[Your task] Among the records that follow, find the line with "Starting binder, 81" and the line with "## 1. Mutant D61S/Y66L/D74P". Set down those lines and all lines between them exactly, without adding anything.

Records from a dataset:
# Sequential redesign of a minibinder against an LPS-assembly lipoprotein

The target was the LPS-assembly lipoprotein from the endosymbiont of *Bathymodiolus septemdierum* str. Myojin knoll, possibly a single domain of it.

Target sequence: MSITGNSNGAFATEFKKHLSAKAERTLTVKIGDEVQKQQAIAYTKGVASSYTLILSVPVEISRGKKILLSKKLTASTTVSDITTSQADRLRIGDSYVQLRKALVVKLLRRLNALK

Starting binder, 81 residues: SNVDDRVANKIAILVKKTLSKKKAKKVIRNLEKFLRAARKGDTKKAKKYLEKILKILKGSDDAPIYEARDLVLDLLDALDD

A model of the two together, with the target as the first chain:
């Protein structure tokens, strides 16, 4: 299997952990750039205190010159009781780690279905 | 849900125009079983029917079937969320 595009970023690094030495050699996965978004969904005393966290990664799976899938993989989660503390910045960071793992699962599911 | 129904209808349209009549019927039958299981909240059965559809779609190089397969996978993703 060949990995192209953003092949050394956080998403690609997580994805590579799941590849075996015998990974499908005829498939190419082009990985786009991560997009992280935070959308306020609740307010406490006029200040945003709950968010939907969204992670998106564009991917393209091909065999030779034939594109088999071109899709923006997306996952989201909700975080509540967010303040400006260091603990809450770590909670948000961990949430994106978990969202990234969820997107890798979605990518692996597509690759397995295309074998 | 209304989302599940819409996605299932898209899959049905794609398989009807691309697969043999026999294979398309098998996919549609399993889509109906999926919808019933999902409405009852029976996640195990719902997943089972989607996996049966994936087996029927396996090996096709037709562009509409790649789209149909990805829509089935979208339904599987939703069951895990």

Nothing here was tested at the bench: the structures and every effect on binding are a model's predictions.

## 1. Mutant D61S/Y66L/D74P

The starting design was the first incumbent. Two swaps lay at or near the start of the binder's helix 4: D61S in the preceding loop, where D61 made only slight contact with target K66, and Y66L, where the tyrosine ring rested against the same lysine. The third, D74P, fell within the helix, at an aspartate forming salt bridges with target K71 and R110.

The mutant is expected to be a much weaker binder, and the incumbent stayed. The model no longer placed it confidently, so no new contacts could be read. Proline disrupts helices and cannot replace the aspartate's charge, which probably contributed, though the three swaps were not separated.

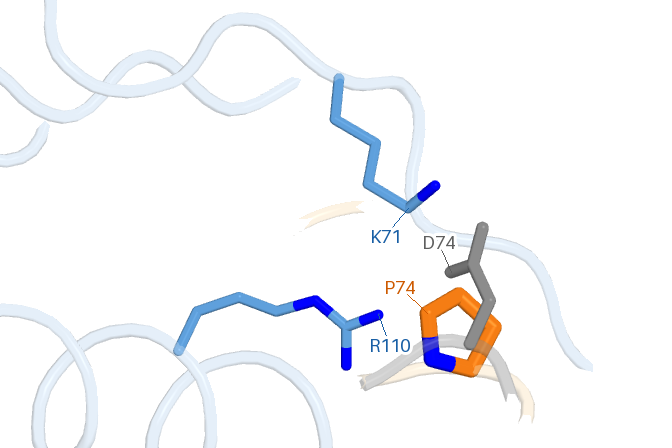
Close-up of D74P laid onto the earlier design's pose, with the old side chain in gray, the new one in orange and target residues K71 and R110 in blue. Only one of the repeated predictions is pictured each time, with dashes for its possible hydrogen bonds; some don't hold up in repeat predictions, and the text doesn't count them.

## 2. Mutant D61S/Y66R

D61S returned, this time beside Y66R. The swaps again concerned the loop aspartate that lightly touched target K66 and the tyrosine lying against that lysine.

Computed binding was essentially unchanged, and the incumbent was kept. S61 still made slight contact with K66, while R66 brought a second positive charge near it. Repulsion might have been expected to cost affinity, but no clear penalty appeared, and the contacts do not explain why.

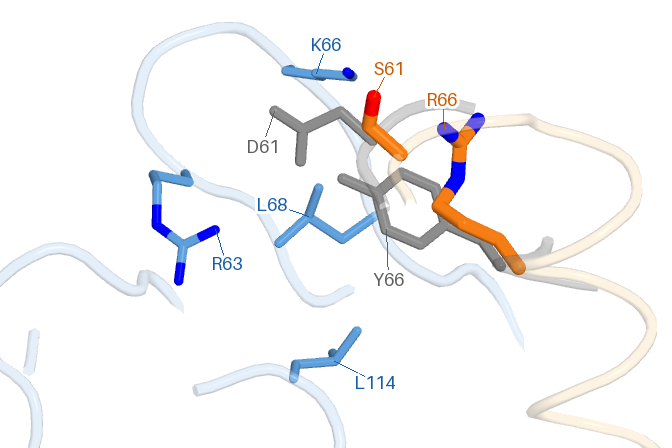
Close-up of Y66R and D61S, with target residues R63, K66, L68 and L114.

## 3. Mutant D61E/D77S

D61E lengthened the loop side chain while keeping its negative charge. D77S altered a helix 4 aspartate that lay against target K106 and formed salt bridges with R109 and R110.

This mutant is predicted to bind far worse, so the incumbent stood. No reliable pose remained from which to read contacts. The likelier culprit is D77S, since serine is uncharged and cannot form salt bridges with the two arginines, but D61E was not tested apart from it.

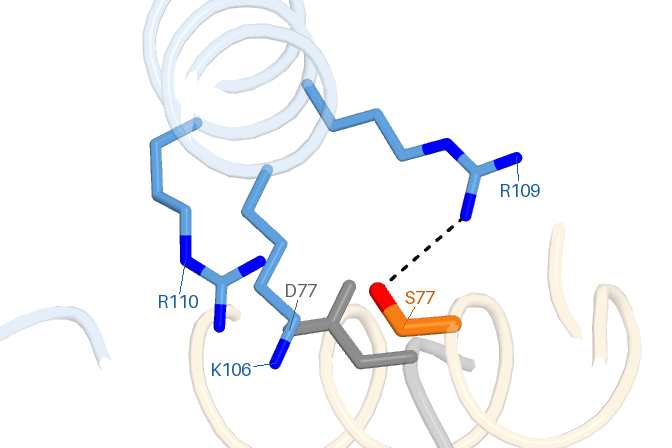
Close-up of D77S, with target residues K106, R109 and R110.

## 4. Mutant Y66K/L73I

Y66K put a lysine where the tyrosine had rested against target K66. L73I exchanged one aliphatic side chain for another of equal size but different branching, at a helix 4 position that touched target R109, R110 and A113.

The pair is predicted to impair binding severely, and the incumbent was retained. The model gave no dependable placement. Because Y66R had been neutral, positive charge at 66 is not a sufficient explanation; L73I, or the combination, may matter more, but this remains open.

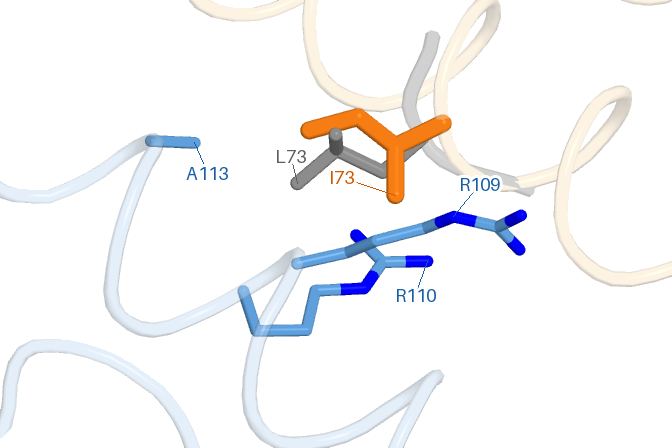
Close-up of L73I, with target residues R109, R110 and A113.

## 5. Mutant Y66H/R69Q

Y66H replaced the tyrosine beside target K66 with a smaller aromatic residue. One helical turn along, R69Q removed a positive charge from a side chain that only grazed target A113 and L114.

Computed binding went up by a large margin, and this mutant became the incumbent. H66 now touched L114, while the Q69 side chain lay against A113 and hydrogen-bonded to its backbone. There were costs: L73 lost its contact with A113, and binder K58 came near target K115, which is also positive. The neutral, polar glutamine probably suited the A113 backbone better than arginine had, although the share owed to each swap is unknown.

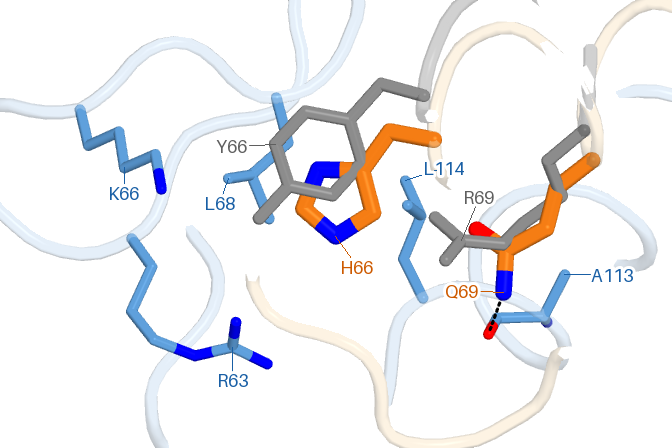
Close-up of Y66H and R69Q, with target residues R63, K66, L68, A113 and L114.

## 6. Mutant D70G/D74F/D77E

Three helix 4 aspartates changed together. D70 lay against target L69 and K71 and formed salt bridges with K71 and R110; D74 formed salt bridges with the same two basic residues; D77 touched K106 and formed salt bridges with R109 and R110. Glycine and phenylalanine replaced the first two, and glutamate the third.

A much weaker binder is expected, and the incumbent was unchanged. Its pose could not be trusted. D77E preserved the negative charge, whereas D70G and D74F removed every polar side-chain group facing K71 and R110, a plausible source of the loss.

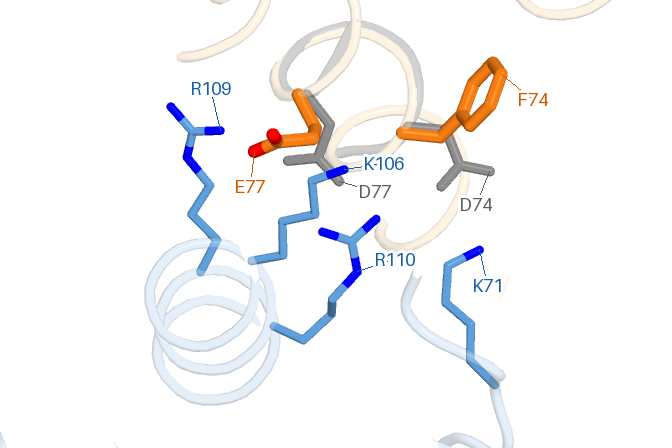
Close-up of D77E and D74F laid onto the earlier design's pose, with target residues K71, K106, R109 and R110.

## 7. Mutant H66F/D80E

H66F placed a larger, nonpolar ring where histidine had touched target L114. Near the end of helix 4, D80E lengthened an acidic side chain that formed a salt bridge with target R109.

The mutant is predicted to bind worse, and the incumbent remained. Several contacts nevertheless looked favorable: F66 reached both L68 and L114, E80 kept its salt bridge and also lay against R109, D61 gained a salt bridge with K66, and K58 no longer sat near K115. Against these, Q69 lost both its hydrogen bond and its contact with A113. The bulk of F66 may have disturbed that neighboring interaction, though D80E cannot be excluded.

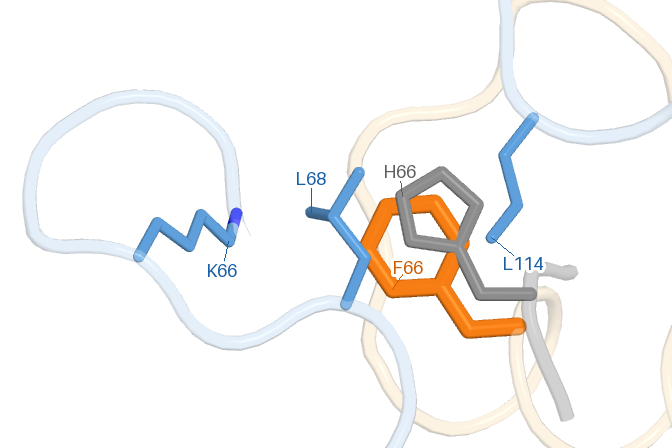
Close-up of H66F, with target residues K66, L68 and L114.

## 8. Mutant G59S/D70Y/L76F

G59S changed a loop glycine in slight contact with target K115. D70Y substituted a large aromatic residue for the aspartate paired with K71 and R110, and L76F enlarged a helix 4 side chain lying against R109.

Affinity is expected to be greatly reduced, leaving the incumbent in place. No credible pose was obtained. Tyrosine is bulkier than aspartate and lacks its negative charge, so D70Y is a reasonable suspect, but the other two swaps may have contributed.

[Solution for this exercise]
Starting binder, 81 residues: SNVDDRVANKIAILVKKTLSKKKAKKVIRNLEKFLRAARKGDTKKAKKYLEKILKILKGSDDAPIYEARDLVLDLLDALDD

A model of the two together, with the target as the first chain:
């Protein structure tokens, strides 16, 4: 299997952990750039205190010159009781780690279905 | 849900125009079983029917079937969320 595009970023690094030495050699996965978004969904005393966290990664799976899938993989989660503390910045960071793992699962599911 | 129904209808349209009549019927039958299981909240059965559809779609190089397969996978993703 060949990995192209953003092949050394956080998403690609997580994805590579799941590849075996015998990974499908005829498939190419082009990985786009991560997009992280935070959308306020609740307010406490006029200040945003709950968010939907969204992670998106564009991917393209091909065999030779034939594109088999071109899709923006997306996952989201909700975080509540967010303040400006260091603990809450770590909670948000961990949430994106978990969202990234969820997107890798979605990518692996597509690759397995295309074998 | 209304989302599940819409996605299932898209899959049905794609398989009807691309697969043999026999294979398309098998996919549609399993889509109906999926919808019933999902409405009852029976996640195990719902997943089972989607996996049966994936087996029927396996090996096709037709562009509409790649789209149909990805829509089935979208339904599987939703069951895990």

Nothing here was tested at the bench: the structures and every effect on binding are a model's predictions.

## 1. Mutant D61S/Y66L/D74P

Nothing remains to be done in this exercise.